On August 31, the US military announced that over the next 10 days it will be conducting live-fire exercises just 70 miles from Russian border. On August 28, the US flew six nuclear-capable B-52 bombers over 30 NATO countries in a major show of force. Two of them flew over the Black Sea and were intercepted by two Russian fighter jets, which crossed within 100 feet of the nose of one of the bombers, reportedly disrupting its ability to maintain its bearing.
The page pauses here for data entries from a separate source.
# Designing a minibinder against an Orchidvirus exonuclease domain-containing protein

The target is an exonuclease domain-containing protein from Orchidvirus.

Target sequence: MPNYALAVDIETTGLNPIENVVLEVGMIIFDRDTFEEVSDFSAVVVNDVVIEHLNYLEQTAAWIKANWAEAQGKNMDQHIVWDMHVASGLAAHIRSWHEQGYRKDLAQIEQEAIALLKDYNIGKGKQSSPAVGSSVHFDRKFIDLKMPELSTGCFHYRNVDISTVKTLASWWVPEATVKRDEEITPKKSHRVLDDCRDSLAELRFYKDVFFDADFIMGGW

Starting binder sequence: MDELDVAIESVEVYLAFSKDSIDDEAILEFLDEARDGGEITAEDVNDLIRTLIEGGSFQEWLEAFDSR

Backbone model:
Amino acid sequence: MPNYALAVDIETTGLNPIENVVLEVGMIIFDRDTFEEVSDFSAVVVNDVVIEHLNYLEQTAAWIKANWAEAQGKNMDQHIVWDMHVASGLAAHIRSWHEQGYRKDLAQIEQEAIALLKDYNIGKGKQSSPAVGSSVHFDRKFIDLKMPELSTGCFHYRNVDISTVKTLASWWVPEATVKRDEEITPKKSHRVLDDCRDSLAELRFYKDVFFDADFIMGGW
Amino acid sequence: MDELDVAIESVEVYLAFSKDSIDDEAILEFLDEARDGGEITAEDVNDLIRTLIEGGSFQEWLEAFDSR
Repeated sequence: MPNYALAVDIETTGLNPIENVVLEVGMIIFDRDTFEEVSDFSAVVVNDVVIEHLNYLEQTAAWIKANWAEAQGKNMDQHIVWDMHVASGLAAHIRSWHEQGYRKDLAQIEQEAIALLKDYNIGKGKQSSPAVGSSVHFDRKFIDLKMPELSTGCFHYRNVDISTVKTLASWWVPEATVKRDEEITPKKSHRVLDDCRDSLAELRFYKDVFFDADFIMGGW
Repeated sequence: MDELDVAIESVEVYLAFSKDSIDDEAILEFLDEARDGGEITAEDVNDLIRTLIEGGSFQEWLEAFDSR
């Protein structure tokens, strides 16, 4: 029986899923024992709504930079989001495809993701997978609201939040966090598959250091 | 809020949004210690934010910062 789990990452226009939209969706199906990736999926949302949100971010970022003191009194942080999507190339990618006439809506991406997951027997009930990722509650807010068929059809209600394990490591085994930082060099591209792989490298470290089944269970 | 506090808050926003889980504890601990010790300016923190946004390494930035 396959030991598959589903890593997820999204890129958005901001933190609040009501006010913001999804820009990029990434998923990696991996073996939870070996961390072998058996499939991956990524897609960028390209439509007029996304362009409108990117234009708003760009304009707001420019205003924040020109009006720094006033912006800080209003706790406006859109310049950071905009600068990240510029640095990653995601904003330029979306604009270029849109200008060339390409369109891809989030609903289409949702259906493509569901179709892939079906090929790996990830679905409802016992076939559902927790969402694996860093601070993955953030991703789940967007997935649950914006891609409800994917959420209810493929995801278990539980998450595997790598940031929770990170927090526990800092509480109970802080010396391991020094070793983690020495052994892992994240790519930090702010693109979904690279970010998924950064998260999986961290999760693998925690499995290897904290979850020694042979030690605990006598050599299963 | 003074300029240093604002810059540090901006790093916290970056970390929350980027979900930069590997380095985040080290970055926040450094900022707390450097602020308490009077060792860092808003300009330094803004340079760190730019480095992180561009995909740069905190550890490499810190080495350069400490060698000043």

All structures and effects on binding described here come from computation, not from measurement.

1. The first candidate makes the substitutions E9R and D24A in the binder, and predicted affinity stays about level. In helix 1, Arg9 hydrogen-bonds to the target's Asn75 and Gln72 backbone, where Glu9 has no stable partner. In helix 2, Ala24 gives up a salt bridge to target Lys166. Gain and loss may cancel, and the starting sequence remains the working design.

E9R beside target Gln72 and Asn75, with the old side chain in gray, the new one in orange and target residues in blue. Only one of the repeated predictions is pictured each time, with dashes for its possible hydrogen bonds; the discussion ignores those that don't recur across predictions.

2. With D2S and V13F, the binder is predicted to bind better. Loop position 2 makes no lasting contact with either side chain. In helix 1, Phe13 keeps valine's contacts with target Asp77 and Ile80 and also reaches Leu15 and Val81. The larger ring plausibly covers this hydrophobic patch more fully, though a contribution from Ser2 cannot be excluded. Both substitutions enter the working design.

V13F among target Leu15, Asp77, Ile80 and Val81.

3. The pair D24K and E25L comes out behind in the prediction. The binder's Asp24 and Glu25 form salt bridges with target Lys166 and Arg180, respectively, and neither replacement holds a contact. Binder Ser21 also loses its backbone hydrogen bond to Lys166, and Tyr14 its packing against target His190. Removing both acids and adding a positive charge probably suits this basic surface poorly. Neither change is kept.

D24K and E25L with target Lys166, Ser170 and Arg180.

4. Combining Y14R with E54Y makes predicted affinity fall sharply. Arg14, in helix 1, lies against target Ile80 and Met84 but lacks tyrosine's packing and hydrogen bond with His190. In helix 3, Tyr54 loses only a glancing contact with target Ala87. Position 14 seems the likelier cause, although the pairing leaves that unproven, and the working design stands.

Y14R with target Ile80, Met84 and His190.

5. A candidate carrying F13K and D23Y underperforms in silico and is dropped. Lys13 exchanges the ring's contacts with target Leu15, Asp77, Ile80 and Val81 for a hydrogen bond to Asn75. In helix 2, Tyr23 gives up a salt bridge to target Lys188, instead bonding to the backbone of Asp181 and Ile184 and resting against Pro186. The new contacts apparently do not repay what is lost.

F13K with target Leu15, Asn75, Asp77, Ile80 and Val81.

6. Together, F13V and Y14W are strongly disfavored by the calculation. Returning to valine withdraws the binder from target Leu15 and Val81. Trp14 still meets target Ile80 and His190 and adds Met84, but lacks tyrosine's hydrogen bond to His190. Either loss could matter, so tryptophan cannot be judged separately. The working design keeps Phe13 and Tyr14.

On August 27, the Russian guided missile submarine Omsk surfaced off the coast of Alaska and participated in live-fire exercises in the Bering Sea. Also on August 27, NORAD sent two F-22 jets to intercept three groups of Russian military maritime patrol aircraft off the Alaskan coast.

With growing signs of Russia digging in, the Plan B over Belarus is surfacing. Both Belarus and Navalny are noble causes that come handy for Washington to rally Europe and re-establish its transatlantic leadership, which has been in tatters lately with the EU, France, Germany and UK joining Russia and China to block the Trump administration’s attempt to impose “snapback” sanctions against Iran. 
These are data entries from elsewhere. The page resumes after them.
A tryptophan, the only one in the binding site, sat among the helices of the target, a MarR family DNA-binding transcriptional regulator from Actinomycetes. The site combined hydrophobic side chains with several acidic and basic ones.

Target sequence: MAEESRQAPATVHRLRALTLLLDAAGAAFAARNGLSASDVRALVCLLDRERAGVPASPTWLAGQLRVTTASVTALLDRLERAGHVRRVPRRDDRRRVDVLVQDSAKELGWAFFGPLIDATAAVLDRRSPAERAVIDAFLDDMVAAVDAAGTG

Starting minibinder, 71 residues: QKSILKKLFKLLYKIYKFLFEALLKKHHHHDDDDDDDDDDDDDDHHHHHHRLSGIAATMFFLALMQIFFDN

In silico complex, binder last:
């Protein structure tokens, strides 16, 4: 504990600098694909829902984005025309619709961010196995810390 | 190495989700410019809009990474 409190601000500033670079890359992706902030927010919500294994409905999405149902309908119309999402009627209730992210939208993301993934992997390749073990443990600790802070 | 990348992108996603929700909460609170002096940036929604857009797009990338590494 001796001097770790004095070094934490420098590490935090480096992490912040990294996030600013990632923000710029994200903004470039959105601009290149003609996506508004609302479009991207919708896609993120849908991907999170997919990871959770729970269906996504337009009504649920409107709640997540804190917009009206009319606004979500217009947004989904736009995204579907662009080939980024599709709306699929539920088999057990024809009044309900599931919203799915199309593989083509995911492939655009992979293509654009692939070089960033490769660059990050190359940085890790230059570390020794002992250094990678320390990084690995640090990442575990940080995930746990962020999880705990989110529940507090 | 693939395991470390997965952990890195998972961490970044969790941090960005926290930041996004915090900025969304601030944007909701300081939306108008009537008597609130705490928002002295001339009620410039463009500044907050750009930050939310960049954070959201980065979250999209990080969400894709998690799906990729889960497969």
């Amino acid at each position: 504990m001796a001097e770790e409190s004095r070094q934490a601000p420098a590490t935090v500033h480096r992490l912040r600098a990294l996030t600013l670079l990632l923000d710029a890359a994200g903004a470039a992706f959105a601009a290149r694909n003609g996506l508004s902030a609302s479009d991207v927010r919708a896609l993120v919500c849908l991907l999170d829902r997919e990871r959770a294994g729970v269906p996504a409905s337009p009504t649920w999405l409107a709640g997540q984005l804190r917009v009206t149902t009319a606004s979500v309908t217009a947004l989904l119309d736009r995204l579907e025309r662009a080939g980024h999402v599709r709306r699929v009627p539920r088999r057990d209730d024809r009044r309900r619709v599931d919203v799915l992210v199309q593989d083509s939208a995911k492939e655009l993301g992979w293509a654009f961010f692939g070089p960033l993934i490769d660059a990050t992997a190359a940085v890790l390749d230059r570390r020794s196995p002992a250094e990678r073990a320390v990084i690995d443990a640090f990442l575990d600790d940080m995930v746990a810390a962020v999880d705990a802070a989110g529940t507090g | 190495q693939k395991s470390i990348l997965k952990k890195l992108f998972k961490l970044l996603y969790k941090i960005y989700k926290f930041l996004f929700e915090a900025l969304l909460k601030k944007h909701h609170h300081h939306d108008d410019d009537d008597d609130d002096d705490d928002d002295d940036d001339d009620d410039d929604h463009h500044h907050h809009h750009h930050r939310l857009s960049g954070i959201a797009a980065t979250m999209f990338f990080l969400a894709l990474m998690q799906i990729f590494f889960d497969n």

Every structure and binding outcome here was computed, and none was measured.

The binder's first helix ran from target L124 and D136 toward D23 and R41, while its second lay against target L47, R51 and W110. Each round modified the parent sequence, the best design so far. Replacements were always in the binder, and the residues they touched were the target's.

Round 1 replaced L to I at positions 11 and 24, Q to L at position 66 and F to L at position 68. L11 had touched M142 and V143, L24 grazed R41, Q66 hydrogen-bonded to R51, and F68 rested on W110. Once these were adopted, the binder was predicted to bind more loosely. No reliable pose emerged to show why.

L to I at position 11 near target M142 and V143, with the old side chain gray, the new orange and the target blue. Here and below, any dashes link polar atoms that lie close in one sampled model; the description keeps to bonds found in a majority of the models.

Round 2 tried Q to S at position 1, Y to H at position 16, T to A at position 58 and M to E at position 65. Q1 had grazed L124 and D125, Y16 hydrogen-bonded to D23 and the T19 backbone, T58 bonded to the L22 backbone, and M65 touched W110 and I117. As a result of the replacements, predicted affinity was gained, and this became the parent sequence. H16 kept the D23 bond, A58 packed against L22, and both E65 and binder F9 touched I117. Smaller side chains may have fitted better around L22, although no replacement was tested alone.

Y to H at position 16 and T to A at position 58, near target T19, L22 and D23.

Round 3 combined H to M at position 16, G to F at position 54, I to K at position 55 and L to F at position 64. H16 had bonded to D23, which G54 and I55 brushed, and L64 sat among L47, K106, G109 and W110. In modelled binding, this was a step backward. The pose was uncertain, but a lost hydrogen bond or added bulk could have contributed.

Above all, Washington feels frustrated that its clumsy attempts to create daylight between Russia and China have floundered. China has voiced support for Lukashenka; the Sino-Russian juggernaut is puncturing holes from all sides in Trump’s maximum pressure strategy against Iran, 

In a feature article entitled China, Russia Deepen Their Ties Amid Pandemic, Conflict with the West, Radio Liberty recently listed several new Russia-China economic projects in the pipeline to boost the relations further. 
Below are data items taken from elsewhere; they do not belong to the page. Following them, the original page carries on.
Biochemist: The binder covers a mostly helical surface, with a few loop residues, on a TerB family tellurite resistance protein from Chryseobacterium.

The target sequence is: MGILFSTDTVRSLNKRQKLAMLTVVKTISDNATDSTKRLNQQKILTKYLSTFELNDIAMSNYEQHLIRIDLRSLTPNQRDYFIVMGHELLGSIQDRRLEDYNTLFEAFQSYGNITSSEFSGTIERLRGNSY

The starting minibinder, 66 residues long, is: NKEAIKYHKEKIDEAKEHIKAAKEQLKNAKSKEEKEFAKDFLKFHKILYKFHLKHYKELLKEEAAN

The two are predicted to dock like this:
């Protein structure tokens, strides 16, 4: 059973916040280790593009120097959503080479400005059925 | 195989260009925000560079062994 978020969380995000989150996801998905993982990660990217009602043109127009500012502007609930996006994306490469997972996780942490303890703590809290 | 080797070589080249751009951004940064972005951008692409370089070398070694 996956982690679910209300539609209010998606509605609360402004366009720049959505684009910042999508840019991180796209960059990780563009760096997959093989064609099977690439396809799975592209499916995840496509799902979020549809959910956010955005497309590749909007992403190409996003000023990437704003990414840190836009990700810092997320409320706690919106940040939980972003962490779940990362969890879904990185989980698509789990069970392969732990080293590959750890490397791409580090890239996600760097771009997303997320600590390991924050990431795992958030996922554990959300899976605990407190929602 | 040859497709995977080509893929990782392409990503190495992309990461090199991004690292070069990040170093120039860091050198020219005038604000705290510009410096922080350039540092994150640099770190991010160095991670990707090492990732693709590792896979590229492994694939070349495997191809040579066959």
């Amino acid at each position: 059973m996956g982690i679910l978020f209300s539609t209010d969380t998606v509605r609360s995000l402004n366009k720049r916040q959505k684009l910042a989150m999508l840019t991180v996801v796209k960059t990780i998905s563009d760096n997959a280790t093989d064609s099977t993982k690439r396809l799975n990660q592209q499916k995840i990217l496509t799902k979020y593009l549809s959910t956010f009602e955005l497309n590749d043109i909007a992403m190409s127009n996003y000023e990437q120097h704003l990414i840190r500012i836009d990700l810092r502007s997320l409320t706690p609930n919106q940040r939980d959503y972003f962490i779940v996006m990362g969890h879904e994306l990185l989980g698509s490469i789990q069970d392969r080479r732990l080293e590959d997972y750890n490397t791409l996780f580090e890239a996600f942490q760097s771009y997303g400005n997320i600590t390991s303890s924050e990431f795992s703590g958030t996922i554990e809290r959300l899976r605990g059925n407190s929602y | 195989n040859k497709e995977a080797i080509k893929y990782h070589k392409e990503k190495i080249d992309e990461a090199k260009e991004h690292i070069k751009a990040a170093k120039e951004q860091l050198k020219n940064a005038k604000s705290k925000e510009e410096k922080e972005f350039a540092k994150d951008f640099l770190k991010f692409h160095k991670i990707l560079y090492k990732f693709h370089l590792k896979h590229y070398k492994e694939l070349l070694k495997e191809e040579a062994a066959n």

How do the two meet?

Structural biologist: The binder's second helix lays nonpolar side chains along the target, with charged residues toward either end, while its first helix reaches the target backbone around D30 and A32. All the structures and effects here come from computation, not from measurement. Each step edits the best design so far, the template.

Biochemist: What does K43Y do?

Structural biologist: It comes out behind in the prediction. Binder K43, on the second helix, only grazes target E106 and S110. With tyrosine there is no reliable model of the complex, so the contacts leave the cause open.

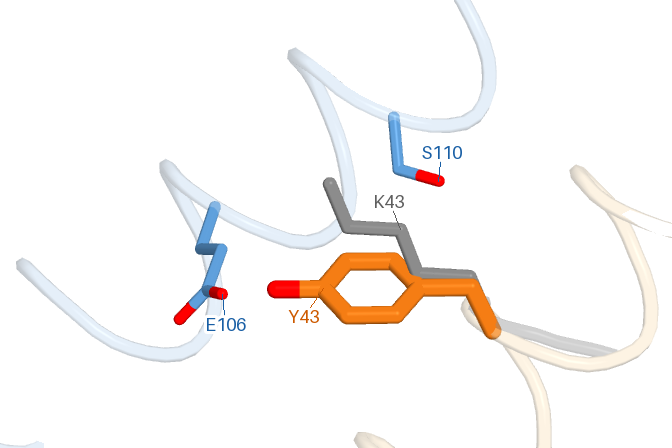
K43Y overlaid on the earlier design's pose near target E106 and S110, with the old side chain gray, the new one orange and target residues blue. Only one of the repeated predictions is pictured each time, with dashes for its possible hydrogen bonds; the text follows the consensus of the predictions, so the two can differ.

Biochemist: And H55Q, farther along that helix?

These include one of the world’s largest polymer plants that Russia is building in Amur, near the Chinese border costing $11 billion in collaboration with China’s giant Sinopec Group; commencement of natural gas supply to China through the 2,900-kilometer Power Of Siberia pipeline; plan to start work on a second pipeline, Power Of Siberia 2; plans to more than triple Russian gas deliveries to China; new scientific cooperation testing vaccines for COVID-19; concerted “de-dollarisation” plan aimed at limiting the use of dollar in bilateral transactions and so on.